I had a conversation last week with a client about the value of collectors and debt collection agencies, comparing use of collection services with the use of in-house collection efforts and hiring of an attorney. This is a very interesting topic, but unfortunately not one with a concrete answer.
What’s The Different Between Collectors, Attorneys and In-House Efforts?
The first order of business is to compare and contrast the services and costs of collectors, attorneys and in-house employees. Let’s start with a chart I’ve prepared comparing what I consider to be key offerings in the collections context:
There are other key differences between these parties, of course, such as a lawyers ability to give your company legal advice and confer with you about legal interpretations that may help your case. At the beginning of the debt collecting process, however, some of these abstract legal questions mean nothing to your company’s underlying goal: to collect the debt.The chart I’ve created above analyzes key parts of the debt collection process, and not the litigation process.
As you can see, a collector is a great source to make initial phone calls and demands for the debt, to communicate to the opposing parties that you are serious about pursuing the debt and to do credit reporting. In-house collection outfits can make demands for payment, but they are sometimes treated less seriously than an attorney or a debt collector. As far as attorneys go, they are needed when its time to file suit and get into the legal nitty-gritty, but not necessarily the most cost effective option or very good at true collection efforts, like constantly contacting the debtor and reporting them to credit agencies.

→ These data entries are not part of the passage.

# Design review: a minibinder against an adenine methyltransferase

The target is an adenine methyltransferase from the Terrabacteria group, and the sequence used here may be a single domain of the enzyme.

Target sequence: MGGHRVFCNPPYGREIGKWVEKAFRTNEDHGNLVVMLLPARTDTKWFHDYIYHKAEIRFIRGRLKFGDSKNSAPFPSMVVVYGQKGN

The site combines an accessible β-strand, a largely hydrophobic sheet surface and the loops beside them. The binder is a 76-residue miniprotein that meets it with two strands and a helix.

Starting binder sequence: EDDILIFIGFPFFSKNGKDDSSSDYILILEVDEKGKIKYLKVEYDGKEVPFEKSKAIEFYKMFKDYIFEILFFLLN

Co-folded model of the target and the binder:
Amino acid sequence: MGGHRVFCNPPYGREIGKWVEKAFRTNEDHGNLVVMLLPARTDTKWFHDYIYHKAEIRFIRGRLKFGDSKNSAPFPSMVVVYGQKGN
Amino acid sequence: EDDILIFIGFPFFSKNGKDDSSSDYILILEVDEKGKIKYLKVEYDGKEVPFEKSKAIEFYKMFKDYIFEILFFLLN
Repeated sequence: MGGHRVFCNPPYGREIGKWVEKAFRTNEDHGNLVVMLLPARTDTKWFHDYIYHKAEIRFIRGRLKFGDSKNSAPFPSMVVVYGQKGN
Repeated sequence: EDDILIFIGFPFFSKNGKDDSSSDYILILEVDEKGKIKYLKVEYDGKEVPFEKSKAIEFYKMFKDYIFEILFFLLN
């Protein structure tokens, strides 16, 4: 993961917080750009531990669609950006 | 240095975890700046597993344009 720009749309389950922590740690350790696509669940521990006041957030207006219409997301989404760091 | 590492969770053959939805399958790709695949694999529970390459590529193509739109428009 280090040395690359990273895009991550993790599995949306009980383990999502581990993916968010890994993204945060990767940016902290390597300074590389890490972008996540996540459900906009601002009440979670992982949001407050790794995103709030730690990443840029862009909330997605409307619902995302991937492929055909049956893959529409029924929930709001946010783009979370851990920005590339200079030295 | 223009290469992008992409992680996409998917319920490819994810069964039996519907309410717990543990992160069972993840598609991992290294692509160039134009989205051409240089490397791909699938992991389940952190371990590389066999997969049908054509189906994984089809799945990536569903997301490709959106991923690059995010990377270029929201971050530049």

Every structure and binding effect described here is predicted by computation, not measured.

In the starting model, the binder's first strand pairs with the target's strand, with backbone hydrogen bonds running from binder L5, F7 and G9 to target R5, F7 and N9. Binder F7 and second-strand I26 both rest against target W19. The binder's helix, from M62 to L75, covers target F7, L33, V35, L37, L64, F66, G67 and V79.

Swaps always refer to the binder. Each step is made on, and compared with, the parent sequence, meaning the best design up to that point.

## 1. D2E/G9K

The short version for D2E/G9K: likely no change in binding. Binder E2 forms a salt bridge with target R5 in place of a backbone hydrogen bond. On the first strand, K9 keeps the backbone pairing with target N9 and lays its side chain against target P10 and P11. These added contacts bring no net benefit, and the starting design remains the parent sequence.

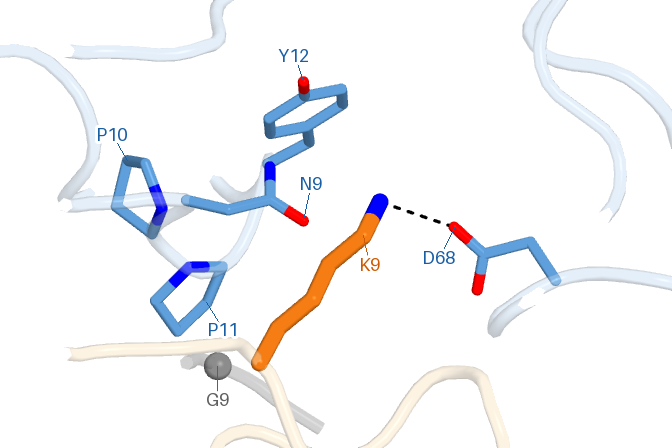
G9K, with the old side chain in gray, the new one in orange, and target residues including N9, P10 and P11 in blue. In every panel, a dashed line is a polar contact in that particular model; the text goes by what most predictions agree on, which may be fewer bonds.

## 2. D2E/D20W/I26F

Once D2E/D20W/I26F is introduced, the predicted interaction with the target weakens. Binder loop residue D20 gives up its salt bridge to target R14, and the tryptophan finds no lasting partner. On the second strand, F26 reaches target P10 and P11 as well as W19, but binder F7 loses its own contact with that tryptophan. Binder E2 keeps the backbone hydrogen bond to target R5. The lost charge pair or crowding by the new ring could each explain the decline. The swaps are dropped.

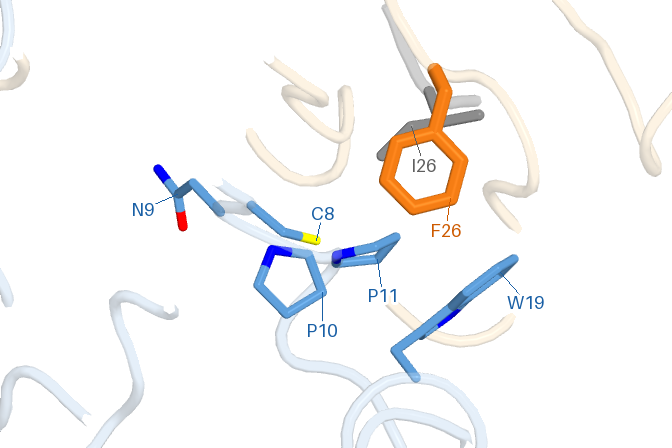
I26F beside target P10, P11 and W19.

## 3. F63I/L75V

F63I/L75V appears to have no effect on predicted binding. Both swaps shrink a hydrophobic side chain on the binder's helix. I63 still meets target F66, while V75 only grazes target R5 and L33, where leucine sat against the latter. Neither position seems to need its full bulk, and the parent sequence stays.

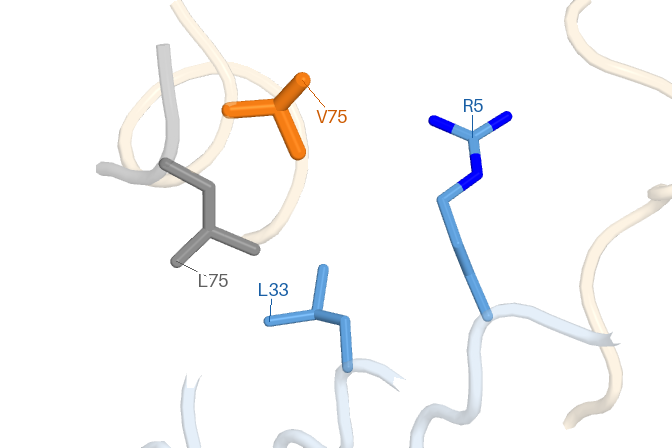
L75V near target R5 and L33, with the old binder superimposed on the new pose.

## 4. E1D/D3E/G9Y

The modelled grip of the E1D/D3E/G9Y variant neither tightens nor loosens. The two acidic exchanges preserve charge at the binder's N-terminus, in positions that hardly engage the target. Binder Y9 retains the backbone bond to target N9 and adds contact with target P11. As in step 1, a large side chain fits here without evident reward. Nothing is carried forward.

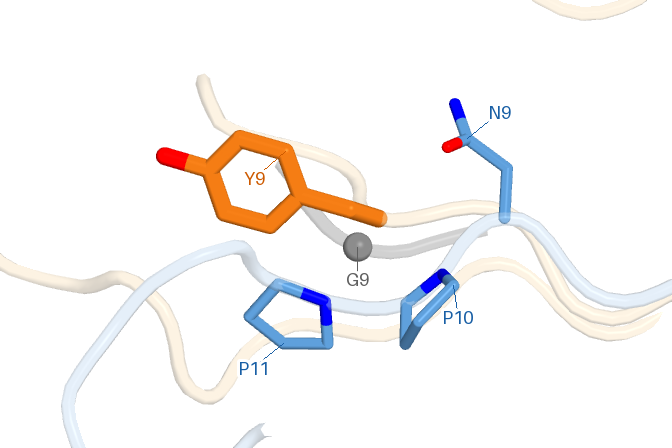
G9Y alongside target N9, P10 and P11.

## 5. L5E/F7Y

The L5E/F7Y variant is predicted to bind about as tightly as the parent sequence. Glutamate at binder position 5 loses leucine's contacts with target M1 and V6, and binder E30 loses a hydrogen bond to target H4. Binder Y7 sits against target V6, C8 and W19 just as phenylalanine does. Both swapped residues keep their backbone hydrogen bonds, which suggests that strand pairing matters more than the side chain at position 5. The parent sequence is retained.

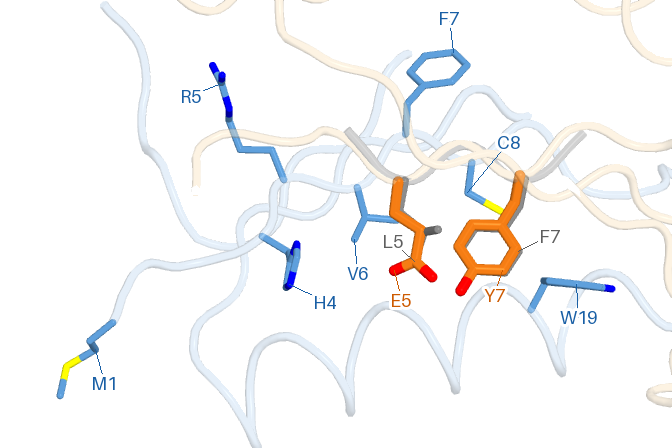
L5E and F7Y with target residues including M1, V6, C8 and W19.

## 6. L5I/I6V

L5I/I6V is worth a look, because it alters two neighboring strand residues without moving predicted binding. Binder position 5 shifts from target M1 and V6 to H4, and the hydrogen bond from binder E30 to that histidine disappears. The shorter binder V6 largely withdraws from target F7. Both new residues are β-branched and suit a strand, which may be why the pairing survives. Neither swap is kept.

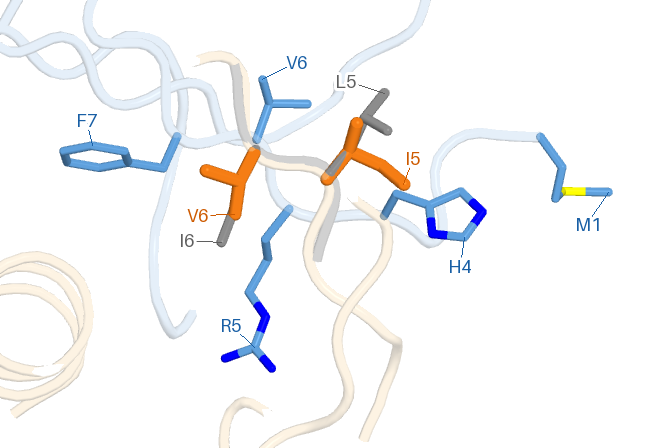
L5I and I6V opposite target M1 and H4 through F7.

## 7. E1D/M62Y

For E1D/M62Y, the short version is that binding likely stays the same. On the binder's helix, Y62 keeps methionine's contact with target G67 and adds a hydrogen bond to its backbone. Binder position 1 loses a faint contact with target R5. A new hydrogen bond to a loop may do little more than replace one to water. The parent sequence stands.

Each of these collection options have their own pros and cons. Who to choose will boil down to what the situation demands.

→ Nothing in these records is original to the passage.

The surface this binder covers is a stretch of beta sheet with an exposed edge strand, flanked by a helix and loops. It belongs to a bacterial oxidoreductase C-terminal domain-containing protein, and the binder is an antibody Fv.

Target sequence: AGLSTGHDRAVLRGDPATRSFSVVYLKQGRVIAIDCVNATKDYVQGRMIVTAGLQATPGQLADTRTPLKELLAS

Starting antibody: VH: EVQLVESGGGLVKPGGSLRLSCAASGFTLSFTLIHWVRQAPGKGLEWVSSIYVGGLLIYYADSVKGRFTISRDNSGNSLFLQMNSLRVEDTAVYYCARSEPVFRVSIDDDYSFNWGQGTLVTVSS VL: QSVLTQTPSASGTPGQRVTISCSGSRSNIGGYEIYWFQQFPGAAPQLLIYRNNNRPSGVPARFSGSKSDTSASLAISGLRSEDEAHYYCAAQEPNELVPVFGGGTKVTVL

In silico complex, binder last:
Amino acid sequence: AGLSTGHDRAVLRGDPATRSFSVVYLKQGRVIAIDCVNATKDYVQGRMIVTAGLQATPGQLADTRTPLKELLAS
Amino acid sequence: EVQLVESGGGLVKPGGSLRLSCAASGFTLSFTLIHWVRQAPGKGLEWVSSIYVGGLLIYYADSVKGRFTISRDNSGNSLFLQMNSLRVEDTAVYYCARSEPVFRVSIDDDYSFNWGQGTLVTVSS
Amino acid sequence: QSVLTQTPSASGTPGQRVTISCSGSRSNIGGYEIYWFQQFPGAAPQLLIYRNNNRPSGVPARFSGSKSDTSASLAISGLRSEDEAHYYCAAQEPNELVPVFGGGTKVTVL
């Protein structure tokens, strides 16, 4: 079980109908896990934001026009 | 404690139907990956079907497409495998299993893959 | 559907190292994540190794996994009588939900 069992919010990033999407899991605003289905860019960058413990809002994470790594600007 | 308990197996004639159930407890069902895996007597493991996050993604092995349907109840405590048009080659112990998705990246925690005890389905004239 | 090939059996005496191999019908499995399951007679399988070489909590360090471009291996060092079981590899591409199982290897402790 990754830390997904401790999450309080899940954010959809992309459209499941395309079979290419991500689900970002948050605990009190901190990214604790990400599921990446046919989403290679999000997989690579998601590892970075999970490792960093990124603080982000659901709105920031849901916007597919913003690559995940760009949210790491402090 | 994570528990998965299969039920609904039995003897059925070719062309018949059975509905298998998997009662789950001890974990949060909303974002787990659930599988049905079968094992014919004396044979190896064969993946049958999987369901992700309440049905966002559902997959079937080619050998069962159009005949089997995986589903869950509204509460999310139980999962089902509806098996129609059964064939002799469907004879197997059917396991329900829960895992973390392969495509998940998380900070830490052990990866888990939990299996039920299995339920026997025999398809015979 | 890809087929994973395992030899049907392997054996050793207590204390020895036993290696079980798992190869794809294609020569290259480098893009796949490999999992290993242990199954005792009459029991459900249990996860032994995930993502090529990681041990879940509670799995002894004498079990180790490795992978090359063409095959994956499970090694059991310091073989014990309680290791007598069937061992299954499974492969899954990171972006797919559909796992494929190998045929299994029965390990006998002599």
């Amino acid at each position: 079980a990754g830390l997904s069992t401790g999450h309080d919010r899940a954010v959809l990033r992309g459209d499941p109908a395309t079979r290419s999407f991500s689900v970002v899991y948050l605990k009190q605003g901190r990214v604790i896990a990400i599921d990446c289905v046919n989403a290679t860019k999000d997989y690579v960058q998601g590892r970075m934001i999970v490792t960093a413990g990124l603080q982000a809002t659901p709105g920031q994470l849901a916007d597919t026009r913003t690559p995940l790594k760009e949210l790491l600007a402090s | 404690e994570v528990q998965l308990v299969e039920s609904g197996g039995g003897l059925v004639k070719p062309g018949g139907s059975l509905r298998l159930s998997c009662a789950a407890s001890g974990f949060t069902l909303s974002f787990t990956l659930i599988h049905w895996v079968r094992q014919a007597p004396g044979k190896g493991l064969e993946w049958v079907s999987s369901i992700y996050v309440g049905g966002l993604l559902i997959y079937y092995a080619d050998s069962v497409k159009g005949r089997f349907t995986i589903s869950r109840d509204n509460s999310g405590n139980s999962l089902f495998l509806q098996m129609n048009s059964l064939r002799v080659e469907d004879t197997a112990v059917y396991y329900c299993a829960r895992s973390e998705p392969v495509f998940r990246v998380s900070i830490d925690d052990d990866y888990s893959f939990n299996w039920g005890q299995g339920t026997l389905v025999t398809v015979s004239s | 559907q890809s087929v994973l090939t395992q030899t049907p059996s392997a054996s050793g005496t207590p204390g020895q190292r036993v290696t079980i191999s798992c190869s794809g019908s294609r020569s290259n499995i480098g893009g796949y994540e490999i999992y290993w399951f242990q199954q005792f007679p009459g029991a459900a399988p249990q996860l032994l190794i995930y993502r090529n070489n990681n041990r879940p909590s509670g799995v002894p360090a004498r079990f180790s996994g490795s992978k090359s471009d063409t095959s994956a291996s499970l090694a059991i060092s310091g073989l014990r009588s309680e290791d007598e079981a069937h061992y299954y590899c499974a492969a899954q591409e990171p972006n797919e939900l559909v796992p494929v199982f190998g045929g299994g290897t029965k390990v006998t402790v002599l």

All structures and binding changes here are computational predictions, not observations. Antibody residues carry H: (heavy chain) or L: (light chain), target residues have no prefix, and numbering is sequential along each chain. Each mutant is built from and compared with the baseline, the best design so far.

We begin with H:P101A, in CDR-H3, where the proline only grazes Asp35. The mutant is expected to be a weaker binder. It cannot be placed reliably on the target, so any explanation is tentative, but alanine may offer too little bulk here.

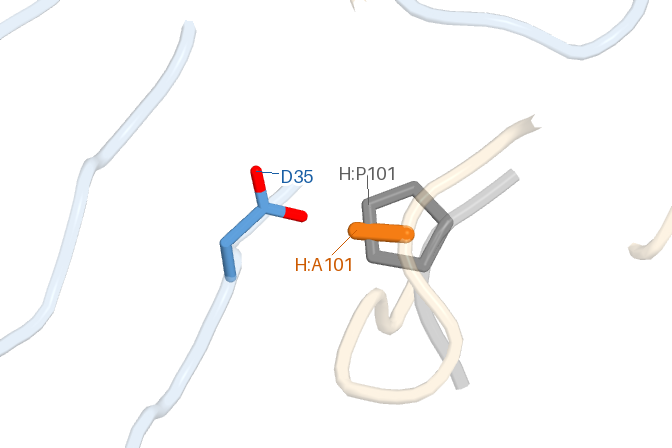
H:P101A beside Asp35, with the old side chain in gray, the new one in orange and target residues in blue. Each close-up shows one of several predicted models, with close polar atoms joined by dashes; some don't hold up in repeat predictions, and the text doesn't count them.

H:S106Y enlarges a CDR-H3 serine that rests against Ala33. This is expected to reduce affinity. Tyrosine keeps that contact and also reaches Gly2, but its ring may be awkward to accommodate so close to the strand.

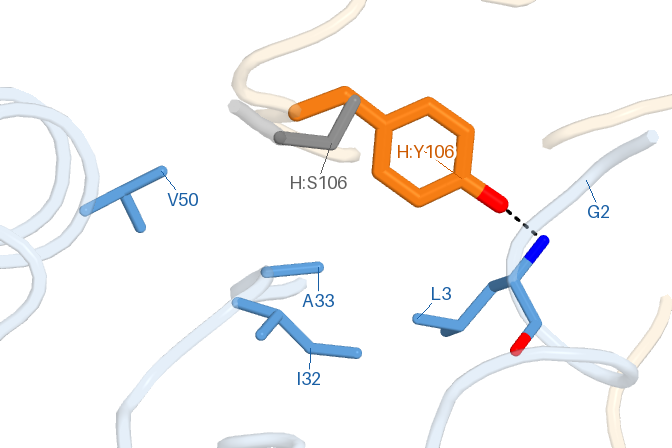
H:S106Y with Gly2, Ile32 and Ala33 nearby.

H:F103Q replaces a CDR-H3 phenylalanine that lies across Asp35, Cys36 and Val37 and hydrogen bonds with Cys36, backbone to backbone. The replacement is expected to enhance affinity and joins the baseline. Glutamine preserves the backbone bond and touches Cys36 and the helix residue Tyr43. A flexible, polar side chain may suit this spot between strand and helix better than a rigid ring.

Comparing Cost of Attorneys and Debt Collectors
No one works for free, and that’s true for debt collectors. While debt collectors can charge for their services in a variety of ways, collectors usually charge a commission for their services. If they aren’t successful at collecting there’s no fee, but if the collector is successful, the collector receives a percentage of the amount collected for its fee – usually 20-30%. For obvious reasons, the higher the debt the more negotiable the commission.

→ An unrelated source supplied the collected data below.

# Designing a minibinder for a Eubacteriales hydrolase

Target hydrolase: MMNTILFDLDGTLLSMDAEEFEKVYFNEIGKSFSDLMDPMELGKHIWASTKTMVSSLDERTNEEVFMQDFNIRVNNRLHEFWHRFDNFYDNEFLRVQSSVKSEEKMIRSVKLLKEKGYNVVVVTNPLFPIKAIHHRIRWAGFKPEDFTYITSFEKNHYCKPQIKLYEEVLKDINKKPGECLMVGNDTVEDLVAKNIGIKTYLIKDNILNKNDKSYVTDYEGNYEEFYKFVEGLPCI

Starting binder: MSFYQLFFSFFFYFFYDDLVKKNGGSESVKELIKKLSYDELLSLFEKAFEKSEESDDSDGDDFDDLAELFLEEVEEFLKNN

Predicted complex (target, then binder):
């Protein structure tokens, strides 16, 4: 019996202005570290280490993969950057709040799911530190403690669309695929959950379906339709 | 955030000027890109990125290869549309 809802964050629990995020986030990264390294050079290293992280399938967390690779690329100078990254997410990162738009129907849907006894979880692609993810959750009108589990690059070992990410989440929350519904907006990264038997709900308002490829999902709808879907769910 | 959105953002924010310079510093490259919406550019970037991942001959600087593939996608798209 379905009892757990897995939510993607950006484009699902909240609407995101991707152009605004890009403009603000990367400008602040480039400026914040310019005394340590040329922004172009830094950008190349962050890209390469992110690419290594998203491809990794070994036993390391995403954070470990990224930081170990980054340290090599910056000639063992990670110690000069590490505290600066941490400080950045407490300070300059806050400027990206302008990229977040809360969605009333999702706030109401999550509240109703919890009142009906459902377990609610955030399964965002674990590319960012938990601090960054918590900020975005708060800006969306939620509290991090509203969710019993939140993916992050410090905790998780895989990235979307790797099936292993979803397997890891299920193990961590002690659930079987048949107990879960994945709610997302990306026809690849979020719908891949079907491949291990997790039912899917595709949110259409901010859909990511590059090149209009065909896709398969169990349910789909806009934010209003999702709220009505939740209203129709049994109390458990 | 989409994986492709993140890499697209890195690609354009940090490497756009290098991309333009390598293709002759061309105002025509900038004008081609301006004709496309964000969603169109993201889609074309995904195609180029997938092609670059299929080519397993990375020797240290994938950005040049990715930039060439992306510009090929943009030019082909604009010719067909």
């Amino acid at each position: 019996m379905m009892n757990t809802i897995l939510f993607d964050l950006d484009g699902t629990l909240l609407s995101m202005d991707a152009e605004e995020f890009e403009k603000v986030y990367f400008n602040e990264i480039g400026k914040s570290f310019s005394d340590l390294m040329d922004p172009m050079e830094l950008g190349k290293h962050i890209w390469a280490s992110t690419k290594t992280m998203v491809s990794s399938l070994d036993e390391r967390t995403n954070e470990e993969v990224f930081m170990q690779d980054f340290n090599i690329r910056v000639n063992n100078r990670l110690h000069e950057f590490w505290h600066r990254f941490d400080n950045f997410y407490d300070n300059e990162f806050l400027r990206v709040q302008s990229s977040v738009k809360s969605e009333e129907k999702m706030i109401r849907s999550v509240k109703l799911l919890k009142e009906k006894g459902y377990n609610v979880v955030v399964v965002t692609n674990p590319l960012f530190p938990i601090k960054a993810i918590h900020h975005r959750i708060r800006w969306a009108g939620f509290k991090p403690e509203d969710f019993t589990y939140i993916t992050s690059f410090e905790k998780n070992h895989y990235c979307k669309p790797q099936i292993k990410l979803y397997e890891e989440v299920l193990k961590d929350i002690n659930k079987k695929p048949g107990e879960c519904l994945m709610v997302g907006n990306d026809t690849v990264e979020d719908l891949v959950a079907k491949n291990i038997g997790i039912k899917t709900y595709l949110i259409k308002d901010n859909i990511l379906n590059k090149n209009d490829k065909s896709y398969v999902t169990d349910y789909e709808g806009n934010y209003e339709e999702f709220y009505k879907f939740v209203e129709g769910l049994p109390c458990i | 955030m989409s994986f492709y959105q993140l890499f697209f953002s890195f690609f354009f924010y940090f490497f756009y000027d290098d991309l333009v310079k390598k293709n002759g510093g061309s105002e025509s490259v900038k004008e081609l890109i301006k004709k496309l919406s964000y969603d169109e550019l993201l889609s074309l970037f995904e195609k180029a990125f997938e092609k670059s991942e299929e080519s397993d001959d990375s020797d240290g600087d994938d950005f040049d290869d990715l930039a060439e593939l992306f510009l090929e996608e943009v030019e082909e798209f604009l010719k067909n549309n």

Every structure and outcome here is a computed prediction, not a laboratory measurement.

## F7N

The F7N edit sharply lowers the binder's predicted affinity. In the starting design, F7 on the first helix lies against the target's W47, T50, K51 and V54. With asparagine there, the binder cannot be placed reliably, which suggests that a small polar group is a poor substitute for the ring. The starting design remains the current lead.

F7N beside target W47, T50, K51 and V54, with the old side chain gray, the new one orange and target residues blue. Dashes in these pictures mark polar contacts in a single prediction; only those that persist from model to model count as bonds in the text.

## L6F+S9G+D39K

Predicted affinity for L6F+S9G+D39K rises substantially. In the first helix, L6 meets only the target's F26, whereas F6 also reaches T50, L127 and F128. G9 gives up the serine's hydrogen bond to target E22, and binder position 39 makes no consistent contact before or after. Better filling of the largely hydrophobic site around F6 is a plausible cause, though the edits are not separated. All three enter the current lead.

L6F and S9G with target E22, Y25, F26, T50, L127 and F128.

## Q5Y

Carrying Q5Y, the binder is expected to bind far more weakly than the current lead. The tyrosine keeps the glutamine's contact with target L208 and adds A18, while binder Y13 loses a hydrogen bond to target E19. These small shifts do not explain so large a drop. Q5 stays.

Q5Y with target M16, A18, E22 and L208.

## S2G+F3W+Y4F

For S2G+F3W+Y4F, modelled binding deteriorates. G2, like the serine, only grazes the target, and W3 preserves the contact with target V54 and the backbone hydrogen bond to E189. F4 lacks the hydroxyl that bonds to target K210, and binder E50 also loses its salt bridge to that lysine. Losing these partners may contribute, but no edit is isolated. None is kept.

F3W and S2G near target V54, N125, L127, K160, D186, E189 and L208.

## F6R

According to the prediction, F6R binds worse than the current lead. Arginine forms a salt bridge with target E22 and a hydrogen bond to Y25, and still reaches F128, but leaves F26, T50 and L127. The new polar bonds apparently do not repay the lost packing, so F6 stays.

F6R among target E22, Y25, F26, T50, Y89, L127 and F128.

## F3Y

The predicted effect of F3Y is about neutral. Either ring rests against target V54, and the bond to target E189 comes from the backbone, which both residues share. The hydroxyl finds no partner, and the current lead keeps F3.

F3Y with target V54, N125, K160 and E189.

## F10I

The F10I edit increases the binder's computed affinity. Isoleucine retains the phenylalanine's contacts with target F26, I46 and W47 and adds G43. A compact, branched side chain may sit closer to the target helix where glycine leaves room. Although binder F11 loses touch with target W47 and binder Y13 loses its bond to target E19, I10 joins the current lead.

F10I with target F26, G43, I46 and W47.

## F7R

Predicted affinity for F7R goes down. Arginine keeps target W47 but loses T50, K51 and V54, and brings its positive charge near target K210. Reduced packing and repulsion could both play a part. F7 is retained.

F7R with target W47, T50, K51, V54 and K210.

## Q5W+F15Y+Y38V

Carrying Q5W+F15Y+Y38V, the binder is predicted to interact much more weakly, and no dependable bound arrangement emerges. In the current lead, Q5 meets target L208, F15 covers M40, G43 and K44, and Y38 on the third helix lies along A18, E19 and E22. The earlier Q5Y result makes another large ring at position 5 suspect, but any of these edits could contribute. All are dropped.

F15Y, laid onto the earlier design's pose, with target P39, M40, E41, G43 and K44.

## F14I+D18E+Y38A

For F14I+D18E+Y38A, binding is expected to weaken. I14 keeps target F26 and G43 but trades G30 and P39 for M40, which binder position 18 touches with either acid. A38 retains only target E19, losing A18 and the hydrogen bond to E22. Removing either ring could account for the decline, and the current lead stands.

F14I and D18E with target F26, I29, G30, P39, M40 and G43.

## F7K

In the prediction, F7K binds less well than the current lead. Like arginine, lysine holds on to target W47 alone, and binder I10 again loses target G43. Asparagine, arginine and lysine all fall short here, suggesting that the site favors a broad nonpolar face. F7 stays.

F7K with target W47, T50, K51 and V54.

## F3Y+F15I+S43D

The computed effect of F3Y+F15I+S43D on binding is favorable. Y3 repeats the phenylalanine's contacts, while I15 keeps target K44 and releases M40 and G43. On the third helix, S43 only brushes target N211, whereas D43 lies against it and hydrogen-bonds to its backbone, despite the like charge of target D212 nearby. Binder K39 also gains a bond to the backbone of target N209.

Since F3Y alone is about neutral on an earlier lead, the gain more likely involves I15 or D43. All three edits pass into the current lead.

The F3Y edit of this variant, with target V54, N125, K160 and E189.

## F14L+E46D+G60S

The question boils down to whether a debt collector is worth this expense.
When speaking with my client we were using a $50,000 debt as an example. He wondered whether a collector’s service was justified at the 20% commission rate when he could hire an attorney on an hourly basis to make some initial demands and work the file. After all, 20% of $50,000 is $10,000. At $300 per hour, that’s 33 hours of attorney work.
The customer makes an excellent point. As mentioned at the top of this post, however, there isn’t an easy way to break down this decision.
Of course, if the collector makes one phone call and collects the debt, the $10,000 fee is high. Nevertheless, this is an unlikely scenario given that the debt was so difficult to collect that you sought a collector’s services in the first place. Instead, consider the following factors:
- The debt may never be collected. Collectors bear this risk and when an account is a true dead end, it’s the debt collectors and not you to swallow the costs in attempting to collect the debt;
- 30 hours of work goes fast, especially in the legal world. Your attorney will do a few research memorandums, will make a few phone calls, will send a few letters and will start drafting your lawsuit. You’d be surprised at how quickly this adds up.
- Attorneys are in the business of filing suit and not making repeated attempts to collect debts. When you send your account to an attorney to collect, he or she is likely to start preparing the thing for litigation, which will very easily eclipse your $10k / 30 hours budget. Even though the litigation might ultimately be successful, you may have been able to collect on the debt faster and for less with a collector.